Otolaryngologists practicing in academic medical centers score lower than those practicing in a community setting on a number of key patient satisfaction measures, especially in categories that involve access and convenience, such as “promptness in returning phone calls” and “time spent waiting before going to an exam room,” according to an analysis of Press Ganey Medical Practice surveys completed by otolaryngology patients and published earlier this year (Laryngoscope. 2012;122(10):2304-2310).
Explore This IssueOctober 2012
Despite this gap, academic otolaryngologists rated higher than those in community practice on questions relating to loyalty, such as confidence in the care provider and willingness to recommend the practice or care provider to others.
This study, the first to broadly quantify and assess patient satisfaction scores in the otolaryngology outpatient setting, as well as the first to explore the impact of the teaching setting on patient satisfaction with otolaryngology, has a clear message for otolaryngologists regardless of practice setting: “Physician behaviors were those most likely to correlate with whether or not a person decides to come back to a practice,” said Emily Boss, MD, MPH, the study’s lead author and an assistant professor of otolaryngology-head and neck surgery at Johns Hopkins University School of Medicine in Baltimore.
Small Differences May Be Significant
The Press Ganey survey analyzed 29 Likert-scaled questions grouped into six service domains—access to care, moving through the visit, nursing, care provider, personal issues and overall assessment. On many questions within each of the six domains, the difference in mean Press Ganey scores between the community setting and the academic medical setting did not rise to the level of statistical significance.
And, even in those areas where there was a significant difference, both types of providers scored fairly high.

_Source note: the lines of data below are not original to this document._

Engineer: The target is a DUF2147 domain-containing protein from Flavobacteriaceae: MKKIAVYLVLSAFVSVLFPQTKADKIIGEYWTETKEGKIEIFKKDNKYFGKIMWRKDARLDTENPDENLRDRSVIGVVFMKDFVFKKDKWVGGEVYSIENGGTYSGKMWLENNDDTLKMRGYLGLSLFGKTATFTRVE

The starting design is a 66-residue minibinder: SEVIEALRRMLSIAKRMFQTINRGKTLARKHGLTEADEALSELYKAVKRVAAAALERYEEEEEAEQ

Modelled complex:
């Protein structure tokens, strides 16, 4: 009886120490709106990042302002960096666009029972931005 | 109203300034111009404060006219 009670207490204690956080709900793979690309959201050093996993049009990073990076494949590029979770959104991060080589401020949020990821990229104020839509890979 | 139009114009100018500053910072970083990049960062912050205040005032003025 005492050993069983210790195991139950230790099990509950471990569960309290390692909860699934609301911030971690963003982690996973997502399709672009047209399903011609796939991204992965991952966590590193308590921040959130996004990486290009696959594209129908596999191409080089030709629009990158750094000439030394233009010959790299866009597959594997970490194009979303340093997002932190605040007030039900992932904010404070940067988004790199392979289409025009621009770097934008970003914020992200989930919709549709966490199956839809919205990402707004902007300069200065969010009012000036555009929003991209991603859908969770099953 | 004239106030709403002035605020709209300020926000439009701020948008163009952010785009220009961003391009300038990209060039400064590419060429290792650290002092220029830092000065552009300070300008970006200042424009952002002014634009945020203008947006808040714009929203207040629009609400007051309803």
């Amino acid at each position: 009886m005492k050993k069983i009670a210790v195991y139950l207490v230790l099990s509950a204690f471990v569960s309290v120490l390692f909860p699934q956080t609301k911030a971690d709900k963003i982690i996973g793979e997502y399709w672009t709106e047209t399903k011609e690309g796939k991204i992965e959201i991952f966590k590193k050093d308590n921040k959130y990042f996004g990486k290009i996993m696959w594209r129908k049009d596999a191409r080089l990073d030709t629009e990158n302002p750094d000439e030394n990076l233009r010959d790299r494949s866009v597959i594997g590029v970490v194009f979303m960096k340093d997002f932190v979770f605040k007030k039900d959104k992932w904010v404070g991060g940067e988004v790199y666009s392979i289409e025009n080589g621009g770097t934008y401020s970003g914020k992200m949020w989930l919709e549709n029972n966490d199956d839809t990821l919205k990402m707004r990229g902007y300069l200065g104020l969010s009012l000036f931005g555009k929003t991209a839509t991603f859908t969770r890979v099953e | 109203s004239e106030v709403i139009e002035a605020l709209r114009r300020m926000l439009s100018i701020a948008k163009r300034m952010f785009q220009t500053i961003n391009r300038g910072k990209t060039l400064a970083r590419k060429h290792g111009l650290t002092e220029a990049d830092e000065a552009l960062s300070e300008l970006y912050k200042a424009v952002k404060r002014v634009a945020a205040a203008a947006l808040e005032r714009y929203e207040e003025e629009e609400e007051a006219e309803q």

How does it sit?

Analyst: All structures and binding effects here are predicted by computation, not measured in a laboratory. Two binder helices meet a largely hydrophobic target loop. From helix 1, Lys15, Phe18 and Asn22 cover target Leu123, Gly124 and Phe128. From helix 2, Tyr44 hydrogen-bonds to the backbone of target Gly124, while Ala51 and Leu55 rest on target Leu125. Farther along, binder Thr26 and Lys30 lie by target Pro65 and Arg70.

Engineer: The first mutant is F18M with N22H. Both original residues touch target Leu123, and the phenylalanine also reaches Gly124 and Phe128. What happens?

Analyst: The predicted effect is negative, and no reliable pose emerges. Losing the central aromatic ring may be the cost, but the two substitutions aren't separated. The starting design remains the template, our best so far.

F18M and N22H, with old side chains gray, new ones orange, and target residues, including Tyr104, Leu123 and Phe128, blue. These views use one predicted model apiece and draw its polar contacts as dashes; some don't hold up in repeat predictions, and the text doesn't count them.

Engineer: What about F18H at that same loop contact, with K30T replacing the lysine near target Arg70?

One example is “ease of scheduling appointment,” in which non-teaching otolaryngologists scored 89.1 and teaching otolaryngologists scored 90.2. “That’s like saying, ‘Statistically speaking, Michael Phelps swims faster than Ryan Lochte,’” said C.W. David Chang, MD, assistant professor of clinical otolaryngology at the University of Missouri School of Medicine in Columbia. “The difference is miniscule.”

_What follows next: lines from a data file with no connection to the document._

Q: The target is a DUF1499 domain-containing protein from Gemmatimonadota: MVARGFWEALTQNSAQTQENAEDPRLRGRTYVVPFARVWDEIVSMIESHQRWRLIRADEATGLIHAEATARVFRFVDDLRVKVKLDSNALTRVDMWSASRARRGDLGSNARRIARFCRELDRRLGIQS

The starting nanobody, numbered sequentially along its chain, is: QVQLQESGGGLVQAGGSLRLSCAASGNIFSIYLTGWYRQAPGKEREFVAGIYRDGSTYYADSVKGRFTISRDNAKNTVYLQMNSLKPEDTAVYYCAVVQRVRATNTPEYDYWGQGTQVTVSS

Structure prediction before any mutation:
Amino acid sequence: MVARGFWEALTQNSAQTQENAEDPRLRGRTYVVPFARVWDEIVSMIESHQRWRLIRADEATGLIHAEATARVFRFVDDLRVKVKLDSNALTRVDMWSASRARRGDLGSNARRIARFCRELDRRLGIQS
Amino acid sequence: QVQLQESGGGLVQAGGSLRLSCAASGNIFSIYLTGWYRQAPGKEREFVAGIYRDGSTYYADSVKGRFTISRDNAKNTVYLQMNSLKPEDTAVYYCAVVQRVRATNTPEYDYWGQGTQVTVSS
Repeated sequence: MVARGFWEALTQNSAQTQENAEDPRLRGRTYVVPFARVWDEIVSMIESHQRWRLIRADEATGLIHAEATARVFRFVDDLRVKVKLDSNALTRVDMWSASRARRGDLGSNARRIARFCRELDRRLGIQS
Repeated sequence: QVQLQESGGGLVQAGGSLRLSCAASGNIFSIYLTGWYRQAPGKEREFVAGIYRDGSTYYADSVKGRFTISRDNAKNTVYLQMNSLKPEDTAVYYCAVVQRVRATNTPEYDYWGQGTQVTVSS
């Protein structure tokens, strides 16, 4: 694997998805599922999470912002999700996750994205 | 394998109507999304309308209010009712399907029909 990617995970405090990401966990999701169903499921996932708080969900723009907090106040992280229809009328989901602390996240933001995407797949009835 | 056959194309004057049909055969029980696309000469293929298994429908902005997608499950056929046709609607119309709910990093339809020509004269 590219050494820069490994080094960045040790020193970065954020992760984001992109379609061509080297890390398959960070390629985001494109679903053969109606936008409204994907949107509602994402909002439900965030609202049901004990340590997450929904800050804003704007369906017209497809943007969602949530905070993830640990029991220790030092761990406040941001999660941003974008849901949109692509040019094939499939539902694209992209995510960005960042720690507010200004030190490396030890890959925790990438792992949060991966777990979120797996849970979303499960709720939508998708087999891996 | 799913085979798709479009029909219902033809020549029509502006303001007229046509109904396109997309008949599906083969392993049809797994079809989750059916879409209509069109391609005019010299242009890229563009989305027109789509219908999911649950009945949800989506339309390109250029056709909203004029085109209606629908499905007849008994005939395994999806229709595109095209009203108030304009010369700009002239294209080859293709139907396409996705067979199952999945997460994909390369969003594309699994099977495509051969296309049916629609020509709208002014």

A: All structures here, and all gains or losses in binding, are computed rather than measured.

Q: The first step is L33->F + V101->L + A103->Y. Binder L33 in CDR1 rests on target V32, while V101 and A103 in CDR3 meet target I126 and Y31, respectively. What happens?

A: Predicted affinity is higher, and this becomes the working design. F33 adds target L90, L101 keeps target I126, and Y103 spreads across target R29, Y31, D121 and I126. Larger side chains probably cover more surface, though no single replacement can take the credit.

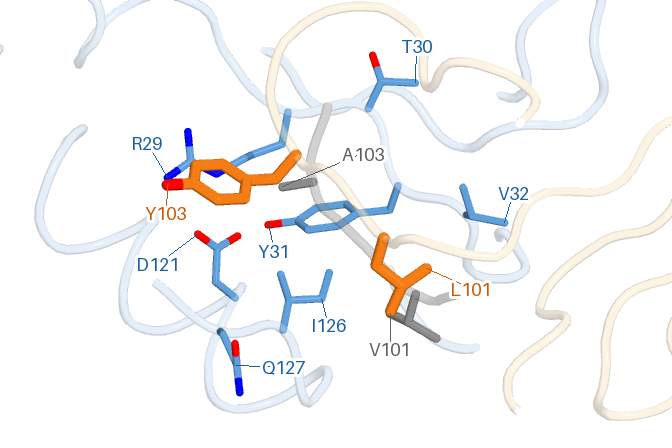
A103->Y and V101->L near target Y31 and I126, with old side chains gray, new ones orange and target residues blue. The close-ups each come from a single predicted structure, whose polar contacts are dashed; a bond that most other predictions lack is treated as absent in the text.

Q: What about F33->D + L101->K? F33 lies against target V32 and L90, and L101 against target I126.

Dr. Boss sees the statistics differently. “Actually, this small difference is much more significant than it may seem,” she said. Scores received on a satisfaction survey are right-skewed and typically have a very small range for each question, she added. The majority of patients give physicians or practices scores of 4 (“good”) or 5 (“very good”/“great”). The individual survey scores, typically ranging from 75 to 100, are averaged and then benchmarked against all other otolaryngology practices, so that each practice receives a national percentile rank of 1 to 100. Depending on the question, a difference of approximately 0.7 in mean score may mean a difference of more than 10 percentiles nationally, she said, and added that small differences perceived in the mean score are actually quite significant.